What makes Cleveland Whiskey a different sort of distillery is the unique patent-pending technology. "We have an aging technology that accelerates the aging of whiskey,” Lix says. With a growing market for whiskey, since the spirit is increasingly popular in countries such as Russia and China where it was not traditionally sought after before, there is a sort of an international whiskey shortage due to the fact that producers have hard time meeting the higher-than-usual demand. "Gin doesn’t need aging, vodka doesn’t need aging,” Lix explains, but "whiskey takes time to age.” In other words, with the new technology that shortens the time it takes to produce quality whiskey, Cleveland Whiskey is in a good place for a successful operation.
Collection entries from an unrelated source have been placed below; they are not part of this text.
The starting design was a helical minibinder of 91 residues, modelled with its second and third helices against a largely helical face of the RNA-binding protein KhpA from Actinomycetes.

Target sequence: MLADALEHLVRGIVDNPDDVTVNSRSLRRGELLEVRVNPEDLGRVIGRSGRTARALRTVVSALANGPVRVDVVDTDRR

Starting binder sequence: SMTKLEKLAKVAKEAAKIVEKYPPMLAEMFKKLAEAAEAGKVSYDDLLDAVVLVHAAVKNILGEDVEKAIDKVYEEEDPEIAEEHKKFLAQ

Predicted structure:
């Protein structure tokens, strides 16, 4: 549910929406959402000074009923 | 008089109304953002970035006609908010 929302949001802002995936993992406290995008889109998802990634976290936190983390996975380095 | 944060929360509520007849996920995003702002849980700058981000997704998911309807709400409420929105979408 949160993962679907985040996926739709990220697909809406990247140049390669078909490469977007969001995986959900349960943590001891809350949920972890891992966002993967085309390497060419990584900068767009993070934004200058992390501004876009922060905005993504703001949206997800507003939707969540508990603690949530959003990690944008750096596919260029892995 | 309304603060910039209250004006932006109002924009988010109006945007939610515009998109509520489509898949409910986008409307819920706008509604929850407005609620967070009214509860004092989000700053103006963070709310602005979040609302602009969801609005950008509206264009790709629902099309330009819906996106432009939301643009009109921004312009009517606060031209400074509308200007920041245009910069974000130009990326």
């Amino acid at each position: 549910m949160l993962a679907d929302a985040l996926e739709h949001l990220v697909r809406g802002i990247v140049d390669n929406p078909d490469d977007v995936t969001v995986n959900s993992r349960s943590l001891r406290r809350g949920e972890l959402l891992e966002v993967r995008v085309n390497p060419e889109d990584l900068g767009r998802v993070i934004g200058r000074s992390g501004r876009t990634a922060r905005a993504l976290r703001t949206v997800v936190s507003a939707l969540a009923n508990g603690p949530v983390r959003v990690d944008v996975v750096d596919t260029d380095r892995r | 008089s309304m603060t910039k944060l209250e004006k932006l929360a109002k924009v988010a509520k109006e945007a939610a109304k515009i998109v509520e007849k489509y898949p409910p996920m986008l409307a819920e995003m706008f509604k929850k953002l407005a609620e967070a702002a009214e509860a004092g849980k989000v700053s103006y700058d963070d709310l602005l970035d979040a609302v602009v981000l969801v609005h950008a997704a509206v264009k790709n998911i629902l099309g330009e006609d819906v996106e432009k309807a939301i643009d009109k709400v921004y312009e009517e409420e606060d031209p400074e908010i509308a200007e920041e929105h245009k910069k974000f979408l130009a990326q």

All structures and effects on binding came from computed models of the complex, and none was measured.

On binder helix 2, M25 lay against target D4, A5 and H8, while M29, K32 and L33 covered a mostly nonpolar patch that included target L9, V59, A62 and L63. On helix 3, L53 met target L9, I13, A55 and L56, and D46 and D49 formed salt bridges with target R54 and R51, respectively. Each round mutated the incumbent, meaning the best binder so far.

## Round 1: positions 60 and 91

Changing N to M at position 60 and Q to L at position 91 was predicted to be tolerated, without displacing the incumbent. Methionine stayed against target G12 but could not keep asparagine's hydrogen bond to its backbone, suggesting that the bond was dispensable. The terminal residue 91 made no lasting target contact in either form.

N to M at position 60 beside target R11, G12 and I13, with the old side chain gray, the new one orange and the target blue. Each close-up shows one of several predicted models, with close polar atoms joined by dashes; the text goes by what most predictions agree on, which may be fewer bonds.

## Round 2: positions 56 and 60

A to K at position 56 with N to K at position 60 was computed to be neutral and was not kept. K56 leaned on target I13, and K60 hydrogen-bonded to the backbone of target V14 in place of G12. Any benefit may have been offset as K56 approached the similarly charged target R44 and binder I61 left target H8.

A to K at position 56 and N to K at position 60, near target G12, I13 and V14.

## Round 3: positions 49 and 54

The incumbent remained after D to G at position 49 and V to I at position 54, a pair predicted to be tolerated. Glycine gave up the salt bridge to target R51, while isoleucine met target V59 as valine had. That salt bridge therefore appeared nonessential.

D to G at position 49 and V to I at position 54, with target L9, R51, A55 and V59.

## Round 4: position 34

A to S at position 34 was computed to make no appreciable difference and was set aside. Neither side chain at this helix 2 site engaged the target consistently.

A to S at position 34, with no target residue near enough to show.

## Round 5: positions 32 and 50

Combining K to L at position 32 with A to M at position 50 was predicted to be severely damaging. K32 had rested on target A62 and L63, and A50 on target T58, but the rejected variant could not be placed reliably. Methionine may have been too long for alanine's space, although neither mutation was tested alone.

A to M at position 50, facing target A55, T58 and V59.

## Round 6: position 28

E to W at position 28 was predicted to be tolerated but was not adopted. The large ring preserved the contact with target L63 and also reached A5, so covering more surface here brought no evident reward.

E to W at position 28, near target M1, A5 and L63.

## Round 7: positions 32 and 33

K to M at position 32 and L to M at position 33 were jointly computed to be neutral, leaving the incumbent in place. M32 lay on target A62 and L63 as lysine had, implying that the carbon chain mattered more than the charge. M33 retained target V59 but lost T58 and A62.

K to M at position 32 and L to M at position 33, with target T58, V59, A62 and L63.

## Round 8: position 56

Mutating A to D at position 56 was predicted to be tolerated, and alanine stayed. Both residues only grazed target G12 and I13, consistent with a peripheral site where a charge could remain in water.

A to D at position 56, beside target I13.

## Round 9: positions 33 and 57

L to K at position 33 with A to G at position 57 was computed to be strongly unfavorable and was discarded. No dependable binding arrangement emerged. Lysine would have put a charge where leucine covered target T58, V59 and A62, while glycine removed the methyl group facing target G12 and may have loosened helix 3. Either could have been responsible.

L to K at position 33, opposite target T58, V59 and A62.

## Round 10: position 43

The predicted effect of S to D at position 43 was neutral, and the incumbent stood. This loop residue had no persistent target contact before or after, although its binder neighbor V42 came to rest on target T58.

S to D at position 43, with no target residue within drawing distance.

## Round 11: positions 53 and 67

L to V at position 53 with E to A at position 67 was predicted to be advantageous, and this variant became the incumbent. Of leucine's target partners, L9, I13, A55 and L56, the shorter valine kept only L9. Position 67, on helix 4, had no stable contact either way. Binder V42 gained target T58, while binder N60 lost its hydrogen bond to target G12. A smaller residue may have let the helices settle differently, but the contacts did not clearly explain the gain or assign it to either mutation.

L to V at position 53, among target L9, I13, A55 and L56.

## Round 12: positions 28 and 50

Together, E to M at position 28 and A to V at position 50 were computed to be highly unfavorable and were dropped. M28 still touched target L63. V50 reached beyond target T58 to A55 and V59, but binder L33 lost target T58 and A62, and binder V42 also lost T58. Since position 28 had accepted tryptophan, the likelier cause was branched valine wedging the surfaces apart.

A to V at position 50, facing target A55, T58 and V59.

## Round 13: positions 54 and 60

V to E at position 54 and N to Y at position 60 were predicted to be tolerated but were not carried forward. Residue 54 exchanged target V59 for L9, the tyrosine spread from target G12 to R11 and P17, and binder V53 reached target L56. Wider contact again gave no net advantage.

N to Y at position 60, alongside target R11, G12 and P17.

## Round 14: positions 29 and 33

The distilling company is only one of the examples of valuable real-world experience that Lix is bringing to the classroom and all of his students. He has been involved in entrepreneurship for as long as he can remember. "My parents said I had businesses when I was four years old,” he says, and things haven’t changed much since then. Which is what makes him an excellent example for the young men and women who are a part of the LEC Entrepreneurship program.

"There is a lot of controversy in entrepreneurship whether you are born an entrepreneur or whether you are trained to be one,” Lix says. "I think it’s a combination of both.” He does not see himself so much as a teacher, but rather as a coach. While he stumbled into teaching after his move to the Cleveland area, when he submitted a very untraditional resume for a position at the LEC Center for Entrepreneurship, he has since found great enjoyment in academia. "This is my fifth year [at LEC],” he says. "I like it a lot. It’s new faces all the time, new ideas, lots of energy, lots of enthusiasm.”

He takes great pride in the students he has taught, and some of them continue their relationship with him on the professional level—two former students currently work for him at Cleveland Whiskey. One, an LEC chemistry major, received his master’s degree in chemistry and works at the Cleveland Whiskey store, and the other, an equine studies student who graduated last year, works there part-time while attending law school.

His favorite thing about teaching at LEC? "When I see a student who has an idea and has a passion for that idea, and I know that they are really into it,” he says. Then he helps them take that idea and make is as good as it can be. Recently Lix had the chance to show off some of his students during the visit of filmmaker Brian Weildling. At the end of the talk, Lix asked two of his students to stand up and tell the guest speaker of their entrepreneurial ideas. "They both stood up, and explained [their ideas], explained [them] with passion, and he was really impressed. I was really proud.”